Maybe the fears of tourists have so little effect on Akbar because he already has experience with an apocalypse. Because there was one event in his life that changed everything forever and split his life in two, into a Before and an After. Deep below the bed, with its somewhat hard mattress, on which I am now spending the night, the Arabian Plate is forced beneath the Eurasian Plate. On December 26, 2003, at 5:28 AM, there was so much pressure that the ground shook—6.5 on the Richter scale, a catastrophe that happens once a century. More than 26,000 people died in twelve seconds when half the city was flattened.

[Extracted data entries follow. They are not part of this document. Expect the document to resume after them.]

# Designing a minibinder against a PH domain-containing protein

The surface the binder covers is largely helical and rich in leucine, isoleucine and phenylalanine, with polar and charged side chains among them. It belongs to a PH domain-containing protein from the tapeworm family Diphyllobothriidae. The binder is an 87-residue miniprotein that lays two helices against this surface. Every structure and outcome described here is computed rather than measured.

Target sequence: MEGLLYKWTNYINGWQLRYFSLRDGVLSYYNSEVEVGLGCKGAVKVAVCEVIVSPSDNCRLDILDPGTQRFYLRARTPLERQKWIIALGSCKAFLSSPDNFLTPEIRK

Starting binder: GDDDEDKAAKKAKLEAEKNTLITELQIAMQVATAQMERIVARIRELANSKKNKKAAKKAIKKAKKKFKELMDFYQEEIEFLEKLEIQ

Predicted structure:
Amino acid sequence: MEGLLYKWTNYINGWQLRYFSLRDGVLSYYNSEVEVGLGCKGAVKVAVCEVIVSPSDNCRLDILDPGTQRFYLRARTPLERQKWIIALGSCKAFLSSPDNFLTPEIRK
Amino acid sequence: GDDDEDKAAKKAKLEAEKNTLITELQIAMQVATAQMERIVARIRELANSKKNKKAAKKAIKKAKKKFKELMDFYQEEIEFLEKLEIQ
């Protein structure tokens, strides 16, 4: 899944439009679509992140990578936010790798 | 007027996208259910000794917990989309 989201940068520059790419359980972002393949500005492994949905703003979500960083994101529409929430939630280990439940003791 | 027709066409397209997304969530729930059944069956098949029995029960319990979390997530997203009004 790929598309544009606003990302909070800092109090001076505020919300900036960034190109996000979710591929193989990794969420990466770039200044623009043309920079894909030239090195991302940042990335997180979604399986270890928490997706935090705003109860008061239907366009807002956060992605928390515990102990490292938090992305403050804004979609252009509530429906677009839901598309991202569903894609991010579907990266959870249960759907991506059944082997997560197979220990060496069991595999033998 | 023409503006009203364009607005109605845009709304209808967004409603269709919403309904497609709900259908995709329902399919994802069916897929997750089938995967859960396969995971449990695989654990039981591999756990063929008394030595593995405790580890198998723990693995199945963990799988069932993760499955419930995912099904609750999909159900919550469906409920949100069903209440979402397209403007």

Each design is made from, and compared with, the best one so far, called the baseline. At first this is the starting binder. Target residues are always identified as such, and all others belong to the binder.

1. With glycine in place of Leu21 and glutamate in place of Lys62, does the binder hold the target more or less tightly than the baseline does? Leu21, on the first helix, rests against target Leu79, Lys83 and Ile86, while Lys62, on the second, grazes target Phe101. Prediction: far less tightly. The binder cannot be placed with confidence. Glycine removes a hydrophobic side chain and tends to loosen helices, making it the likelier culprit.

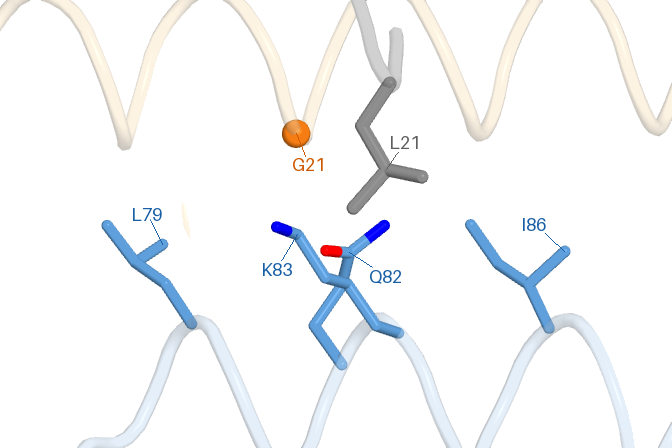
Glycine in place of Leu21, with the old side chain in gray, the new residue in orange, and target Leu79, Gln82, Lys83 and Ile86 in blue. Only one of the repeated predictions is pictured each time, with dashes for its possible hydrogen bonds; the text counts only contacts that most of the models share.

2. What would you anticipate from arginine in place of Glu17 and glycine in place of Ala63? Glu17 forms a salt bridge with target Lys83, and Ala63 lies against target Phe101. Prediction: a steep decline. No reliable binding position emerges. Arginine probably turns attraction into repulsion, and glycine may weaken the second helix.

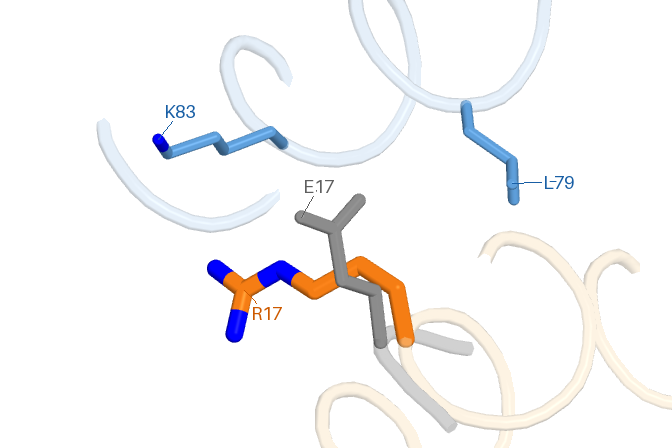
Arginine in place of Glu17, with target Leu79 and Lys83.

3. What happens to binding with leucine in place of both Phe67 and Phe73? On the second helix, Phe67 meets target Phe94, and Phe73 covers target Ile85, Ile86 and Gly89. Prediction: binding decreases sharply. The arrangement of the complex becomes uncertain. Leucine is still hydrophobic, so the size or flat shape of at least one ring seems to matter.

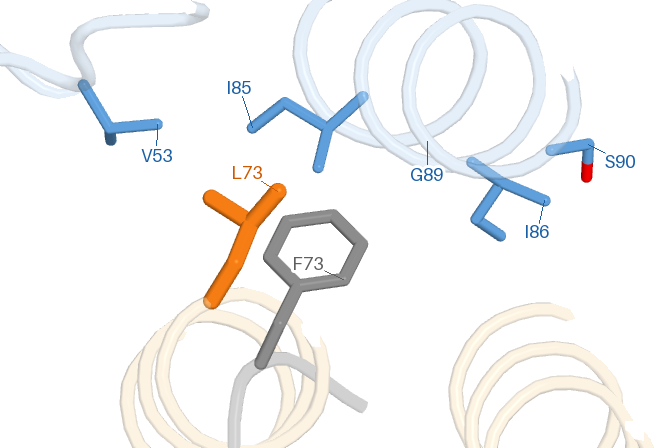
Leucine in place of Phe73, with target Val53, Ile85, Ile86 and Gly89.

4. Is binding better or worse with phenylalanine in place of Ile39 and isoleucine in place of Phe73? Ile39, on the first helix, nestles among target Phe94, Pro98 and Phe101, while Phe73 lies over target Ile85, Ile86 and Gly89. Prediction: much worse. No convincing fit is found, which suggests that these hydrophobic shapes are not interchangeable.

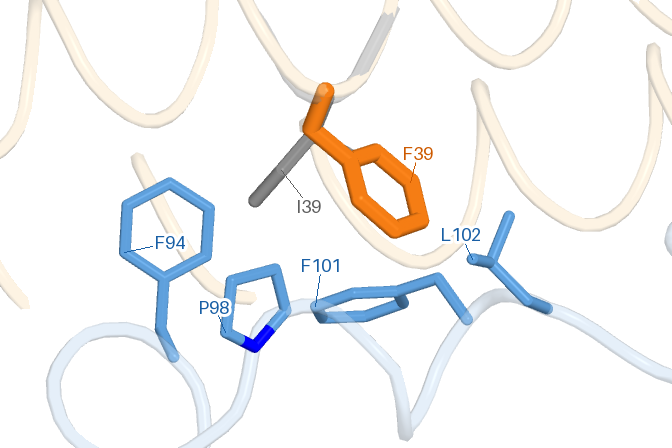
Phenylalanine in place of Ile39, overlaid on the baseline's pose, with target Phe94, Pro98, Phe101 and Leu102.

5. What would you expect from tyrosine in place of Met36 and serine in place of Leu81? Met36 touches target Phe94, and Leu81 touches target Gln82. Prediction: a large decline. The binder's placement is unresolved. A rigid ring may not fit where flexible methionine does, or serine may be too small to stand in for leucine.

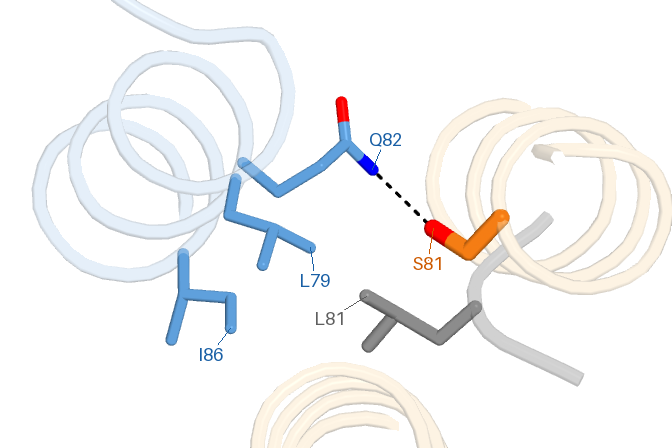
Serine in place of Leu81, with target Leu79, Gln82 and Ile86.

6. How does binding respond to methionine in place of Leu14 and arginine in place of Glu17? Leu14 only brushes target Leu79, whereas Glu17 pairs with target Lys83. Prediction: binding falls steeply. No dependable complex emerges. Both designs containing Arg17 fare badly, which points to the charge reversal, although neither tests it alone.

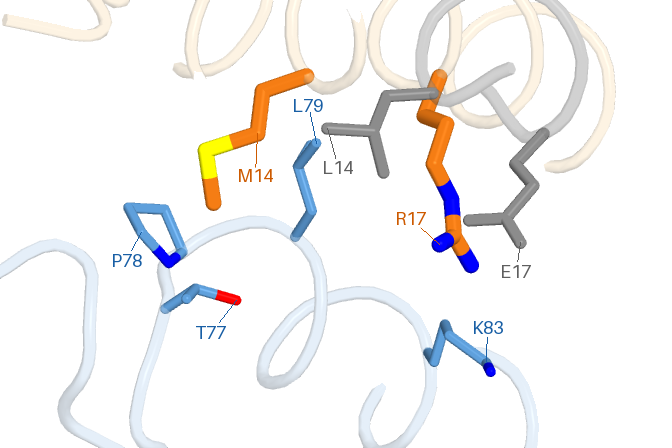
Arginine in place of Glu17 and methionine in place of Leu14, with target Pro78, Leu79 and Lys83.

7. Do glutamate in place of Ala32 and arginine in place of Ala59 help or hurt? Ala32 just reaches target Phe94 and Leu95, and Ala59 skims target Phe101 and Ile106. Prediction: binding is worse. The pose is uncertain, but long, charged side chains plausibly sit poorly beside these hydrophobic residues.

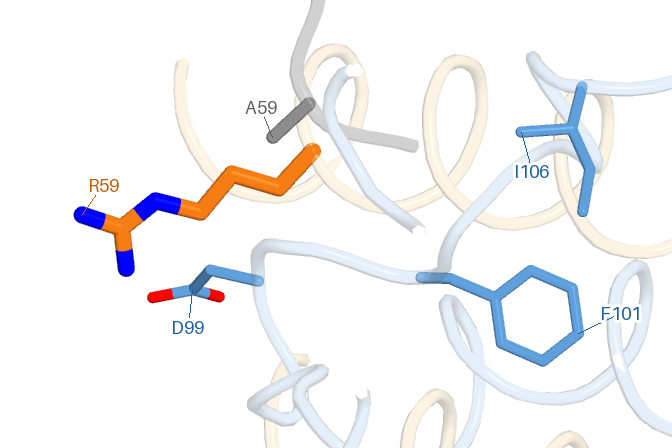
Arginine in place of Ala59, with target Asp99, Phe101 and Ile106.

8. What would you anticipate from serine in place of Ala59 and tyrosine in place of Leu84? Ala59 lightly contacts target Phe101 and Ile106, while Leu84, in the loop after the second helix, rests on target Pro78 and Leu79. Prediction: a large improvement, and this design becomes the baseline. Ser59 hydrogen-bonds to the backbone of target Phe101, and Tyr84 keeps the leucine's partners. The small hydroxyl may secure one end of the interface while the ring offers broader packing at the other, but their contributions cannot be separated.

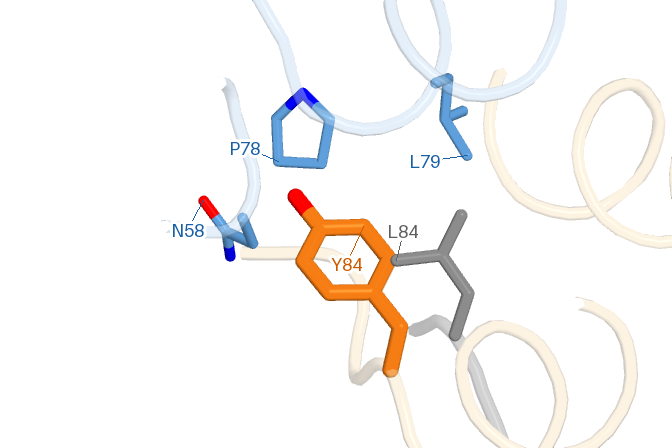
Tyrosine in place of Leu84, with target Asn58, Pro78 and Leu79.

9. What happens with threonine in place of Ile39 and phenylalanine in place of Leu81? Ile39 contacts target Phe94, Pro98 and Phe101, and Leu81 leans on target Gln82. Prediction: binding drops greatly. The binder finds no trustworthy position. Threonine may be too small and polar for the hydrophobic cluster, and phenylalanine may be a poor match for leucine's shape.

“Luckily, I was at my parents’ house, ten minutes away from here, when it happened,” says Akbar. Otherwise, he might have been killed, his Akbar Tourist Guesthouse collapsed. Two guests and his son’s best friend died in the rubble.
Even today, more than thirteen years later, traces of the tragedy in Bam cannot be missed. Not only in my accommodation, where renovation work is still incomplete. In the middle of town there are still the ruins of a mosque. Some rows of houses are broken by heaps of rubble, and in the ancient bazaar there are piles of debris, while the remaining bazaar units are still bare.
But the true memorial is the historical center with the citadel, Arg-e Bam, the largest adobe building in the world. Most of its light brown walls and watchtowers had withstood all kinds of weathers and battles for more than a thousand years, until an earthquake destroyed one of Iran’s greatest tourist attractions.
On a tour of its walls, which appear to have been made from compressed straw, you get the impression that the catastrophe not only robbed the city of its citadel walls but also of its soul. Despite this, it is a phenomenal location on the edge of a desert, where the midday heat with no shade can finish you off, and the dust leaves you clutching your throat. On the horizon, the snow-laden peaks of the thirteen-thousand-foot mountains loom.
Many buildings have already been restored. But even today, constructors clamber over the distinctive wooden scaffolding. The UNESCO World Heritage Foundation is helping finance the reconstruction. But this mixture of spotless reconstruction and total chaos, although impressive enough in its dimensions, fails to solve other problems. When you look at the pictures showing the same locations before the earthquake in the evening light, as romantic as One Thousand and One Nights, you cannot help feeling melancholic. There is a hushed atmosphere about the historical center of Bam, like a cemetery, with only the hammering of the laborers and the buzzing of flies breaking the silence.